[Excerpts from a dataset]

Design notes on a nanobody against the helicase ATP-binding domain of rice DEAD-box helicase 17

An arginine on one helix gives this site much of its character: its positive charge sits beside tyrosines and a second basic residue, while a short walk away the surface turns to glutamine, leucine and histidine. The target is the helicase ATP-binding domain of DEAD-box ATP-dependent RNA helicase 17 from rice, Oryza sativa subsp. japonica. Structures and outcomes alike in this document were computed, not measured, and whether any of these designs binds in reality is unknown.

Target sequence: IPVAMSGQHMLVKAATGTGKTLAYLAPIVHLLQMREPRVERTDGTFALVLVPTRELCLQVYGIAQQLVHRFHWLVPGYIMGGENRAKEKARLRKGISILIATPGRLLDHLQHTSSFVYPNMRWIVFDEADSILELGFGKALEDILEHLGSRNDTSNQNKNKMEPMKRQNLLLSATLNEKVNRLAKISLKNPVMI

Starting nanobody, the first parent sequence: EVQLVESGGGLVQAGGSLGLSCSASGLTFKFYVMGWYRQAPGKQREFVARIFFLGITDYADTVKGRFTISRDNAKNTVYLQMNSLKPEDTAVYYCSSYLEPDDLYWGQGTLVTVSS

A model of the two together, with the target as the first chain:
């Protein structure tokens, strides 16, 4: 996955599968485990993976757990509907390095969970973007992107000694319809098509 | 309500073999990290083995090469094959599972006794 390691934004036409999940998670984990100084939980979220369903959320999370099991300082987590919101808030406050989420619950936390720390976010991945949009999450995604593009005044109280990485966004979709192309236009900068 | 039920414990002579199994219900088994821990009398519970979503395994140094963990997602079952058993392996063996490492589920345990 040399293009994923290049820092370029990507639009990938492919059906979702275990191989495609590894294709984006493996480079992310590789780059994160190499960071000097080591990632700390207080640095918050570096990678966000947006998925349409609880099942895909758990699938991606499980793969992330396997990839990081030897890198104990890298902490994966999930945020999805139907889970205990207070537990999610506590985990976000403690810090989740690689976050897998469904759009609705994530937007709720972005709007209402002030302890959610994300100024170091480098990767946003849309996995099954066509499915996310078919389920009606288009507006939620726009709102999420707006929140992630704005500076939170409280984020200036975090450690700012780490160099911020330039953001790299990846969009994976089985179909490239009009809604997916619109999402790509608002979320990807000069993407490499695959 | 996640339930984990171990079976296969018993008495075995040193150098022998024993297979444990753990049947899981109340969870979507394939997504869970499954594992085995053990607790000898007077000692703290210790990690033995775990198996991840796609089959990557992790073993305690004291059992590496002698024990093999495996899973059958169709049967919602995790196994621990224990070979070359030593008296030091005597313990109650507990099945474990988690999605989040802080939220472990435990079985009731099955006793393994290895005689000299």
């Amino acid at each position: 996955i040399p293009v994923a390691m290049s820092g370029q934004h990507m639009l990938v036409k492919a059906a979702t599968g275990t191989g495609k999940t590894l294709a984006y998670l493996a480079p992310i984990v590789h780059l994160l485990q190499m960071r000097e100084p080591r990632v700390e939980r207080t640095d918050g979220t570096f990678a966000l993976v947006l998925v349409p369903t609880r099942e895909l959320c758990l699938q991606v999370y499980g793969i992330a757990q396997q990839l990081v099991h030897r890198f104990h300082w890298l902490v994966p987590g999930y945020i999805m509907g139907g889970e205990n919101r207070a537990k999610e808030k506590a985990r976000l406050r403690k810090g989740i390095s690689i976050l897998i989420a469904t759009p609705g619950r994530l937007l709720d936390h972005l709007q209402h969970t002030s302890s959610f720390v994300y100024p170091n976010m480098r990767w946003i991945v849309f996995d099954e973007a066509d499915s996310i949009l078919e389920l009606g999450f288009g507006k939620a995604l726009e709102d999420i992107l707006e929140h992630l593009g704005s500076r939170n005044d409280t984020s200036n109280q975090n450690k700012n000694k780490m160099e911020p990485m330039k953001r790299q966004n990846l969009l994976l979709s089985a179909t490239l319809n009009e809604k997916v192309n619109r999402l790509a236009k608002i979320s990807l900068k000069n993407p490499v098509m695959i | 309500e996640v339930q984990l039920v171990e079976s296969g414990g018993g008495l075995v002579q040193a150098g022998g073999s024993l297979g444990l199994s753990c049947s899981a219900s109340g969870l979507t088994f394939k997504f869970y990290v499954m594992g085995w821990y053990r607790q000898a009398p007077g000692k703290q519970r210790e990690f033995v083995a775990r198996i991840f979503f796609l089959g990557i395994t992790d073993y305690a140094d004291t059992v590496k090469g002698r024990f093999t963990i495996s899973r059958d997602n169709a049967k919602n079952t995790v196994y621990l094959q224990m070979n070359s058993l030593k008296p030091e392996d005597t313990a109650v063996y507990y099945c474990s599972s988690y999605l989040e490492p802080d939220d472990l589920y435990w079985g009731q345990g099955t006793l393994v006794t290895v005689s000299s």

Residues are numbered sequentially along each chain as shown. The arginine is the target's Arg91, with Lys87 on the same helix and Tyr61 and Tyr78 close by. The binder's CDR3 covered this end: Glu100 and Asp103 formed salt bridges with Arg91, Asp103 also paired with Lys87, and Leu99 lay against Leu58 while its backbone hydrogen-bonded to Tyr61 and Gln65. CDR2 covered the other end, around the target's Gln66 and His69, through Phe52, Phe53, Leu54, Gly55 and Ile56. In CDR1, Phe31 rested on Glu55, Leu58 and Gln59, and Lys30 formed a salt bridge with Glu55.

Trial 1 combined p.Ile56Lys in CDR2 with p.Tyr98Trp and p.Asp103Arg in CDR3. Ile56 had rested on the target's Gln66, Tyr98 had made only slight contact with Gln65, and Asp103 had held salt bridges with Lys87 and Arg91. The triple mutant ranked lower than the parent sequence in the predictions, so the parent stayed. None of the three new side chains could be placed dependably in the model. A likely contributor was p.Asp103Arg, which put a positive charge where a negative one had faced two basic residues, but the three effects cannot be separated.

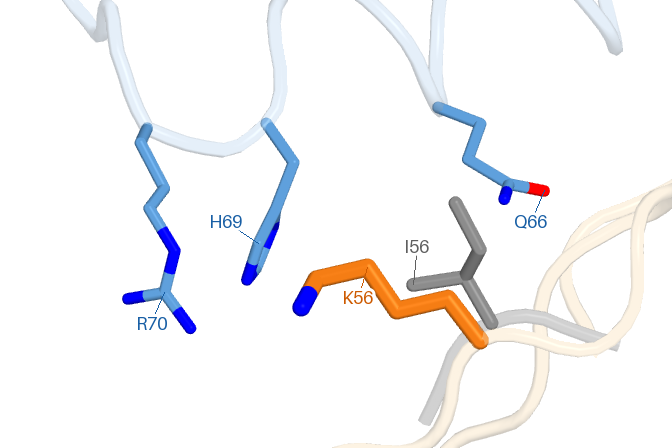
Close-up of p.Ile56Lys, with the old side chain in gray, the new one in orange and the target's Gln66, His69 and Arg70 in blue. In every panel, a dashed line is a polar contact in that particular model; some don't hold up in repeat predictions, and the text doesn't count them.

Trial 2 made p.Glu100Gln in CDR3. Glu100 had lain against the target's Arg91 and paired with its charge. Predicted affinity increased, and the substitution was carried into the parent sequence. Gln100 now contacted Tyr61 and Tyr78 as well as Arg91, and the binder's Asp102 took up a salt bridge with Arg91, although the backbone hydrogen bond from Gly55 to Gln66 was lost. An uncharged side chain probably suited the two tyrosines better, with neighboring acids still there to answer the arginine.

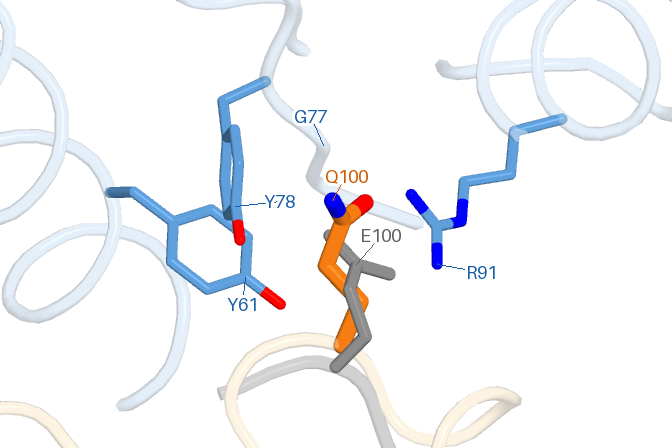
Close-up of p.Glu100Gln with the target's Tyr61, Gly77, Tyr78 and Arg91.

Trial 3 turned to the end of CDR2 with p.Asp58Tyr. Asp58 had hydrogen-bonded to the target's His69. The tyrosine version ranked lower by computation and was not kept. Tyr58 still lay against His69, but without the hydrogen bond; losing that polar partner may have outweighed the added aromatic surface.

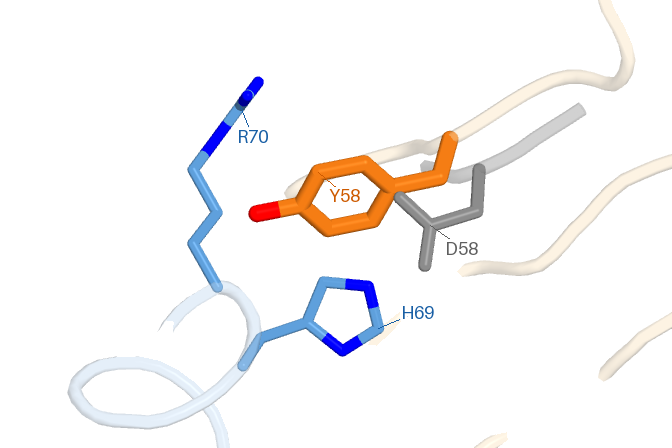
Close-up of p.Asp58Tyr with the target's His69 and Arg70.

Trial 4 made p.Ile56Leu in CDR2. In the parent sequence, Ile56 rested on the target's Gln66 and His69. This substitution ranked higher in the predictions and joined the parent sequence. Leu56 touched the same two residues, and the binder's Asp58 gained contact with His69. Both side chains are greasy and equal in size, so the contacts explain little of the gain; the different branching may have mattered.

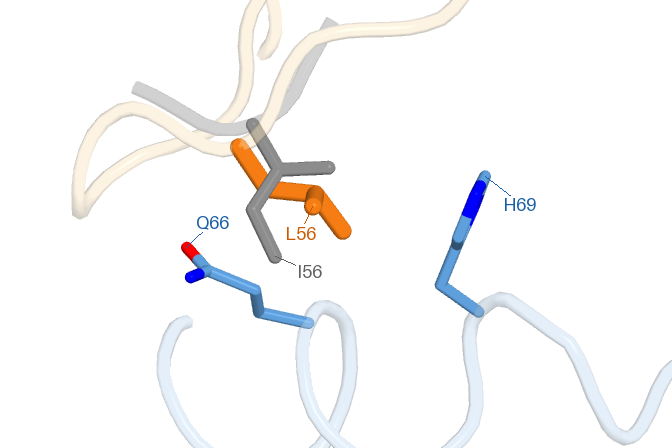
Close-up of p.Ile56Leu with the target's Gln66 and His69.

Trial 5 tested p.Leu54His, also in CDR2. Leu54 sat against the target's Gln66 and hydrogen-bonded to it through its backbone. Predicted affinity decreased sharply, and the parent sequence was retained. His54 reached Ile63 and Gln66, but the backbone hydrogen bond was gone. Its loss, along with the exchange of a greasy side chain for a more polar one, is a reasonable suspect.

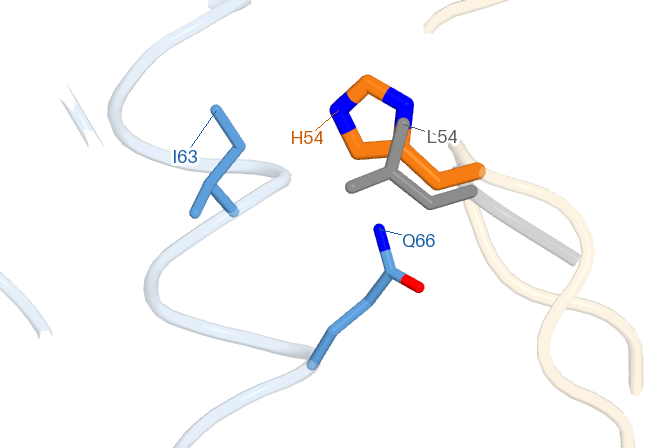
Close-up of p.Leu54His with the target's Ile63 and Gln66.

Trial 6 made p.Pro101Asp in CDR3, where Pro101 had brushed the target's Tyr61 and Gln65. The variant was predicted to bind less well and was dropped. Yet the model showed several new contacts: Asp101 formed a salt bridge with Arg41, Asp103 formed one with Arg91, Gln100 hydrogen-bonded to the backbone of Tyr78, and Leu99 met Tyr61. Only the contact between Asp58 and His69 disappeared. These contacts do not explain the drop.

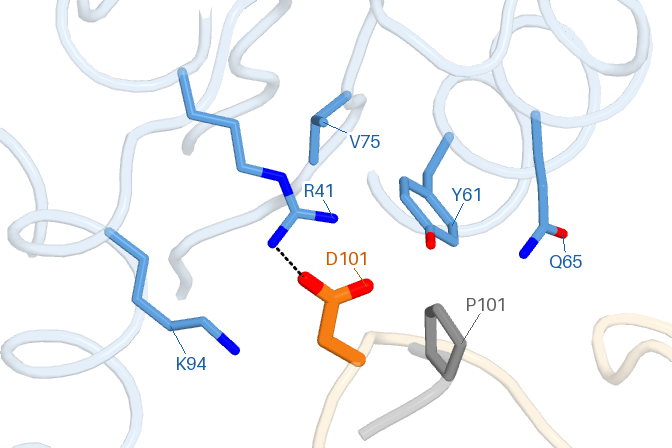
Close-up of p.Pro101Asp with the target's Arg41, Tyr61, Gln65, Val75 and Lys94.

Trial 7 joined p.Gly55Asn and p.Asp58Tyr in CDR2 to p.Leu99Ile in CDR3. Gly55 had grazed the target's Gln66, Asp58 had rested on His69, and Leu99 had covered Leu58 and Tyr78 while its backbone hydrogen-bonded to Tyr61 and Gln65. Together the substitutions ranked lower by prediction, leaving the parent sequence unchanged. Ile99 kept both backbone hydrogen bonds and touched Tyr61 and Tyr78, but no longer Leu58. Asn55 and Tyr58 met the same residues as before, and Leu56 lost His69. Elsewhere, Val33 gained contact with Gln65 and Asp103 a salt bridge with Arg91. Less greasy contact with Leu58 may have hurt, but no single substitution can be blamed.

#### YOUR GOAL:
Copy every line of the records above that contains "rice".

#### FINAL ANSWER:
Design notes on a nanobody against the helicase ATP-binding domain of rice DEAD-box helicase 17
An arginine on one helix gives this site much of its character: its positive charge sits beside tyrosines and a second basic residue, while a short walk away the surface turns to glutamine, leucine and histidine. The target is the helicase ATP-binding domain of DEAD-box ATP-dependent RNA helicase 17 from rice, Oryza sativa subsp. japonica. Structures and outcomes alike in this document were computed, not measured, and whether any of these designs binds in reality is unknown.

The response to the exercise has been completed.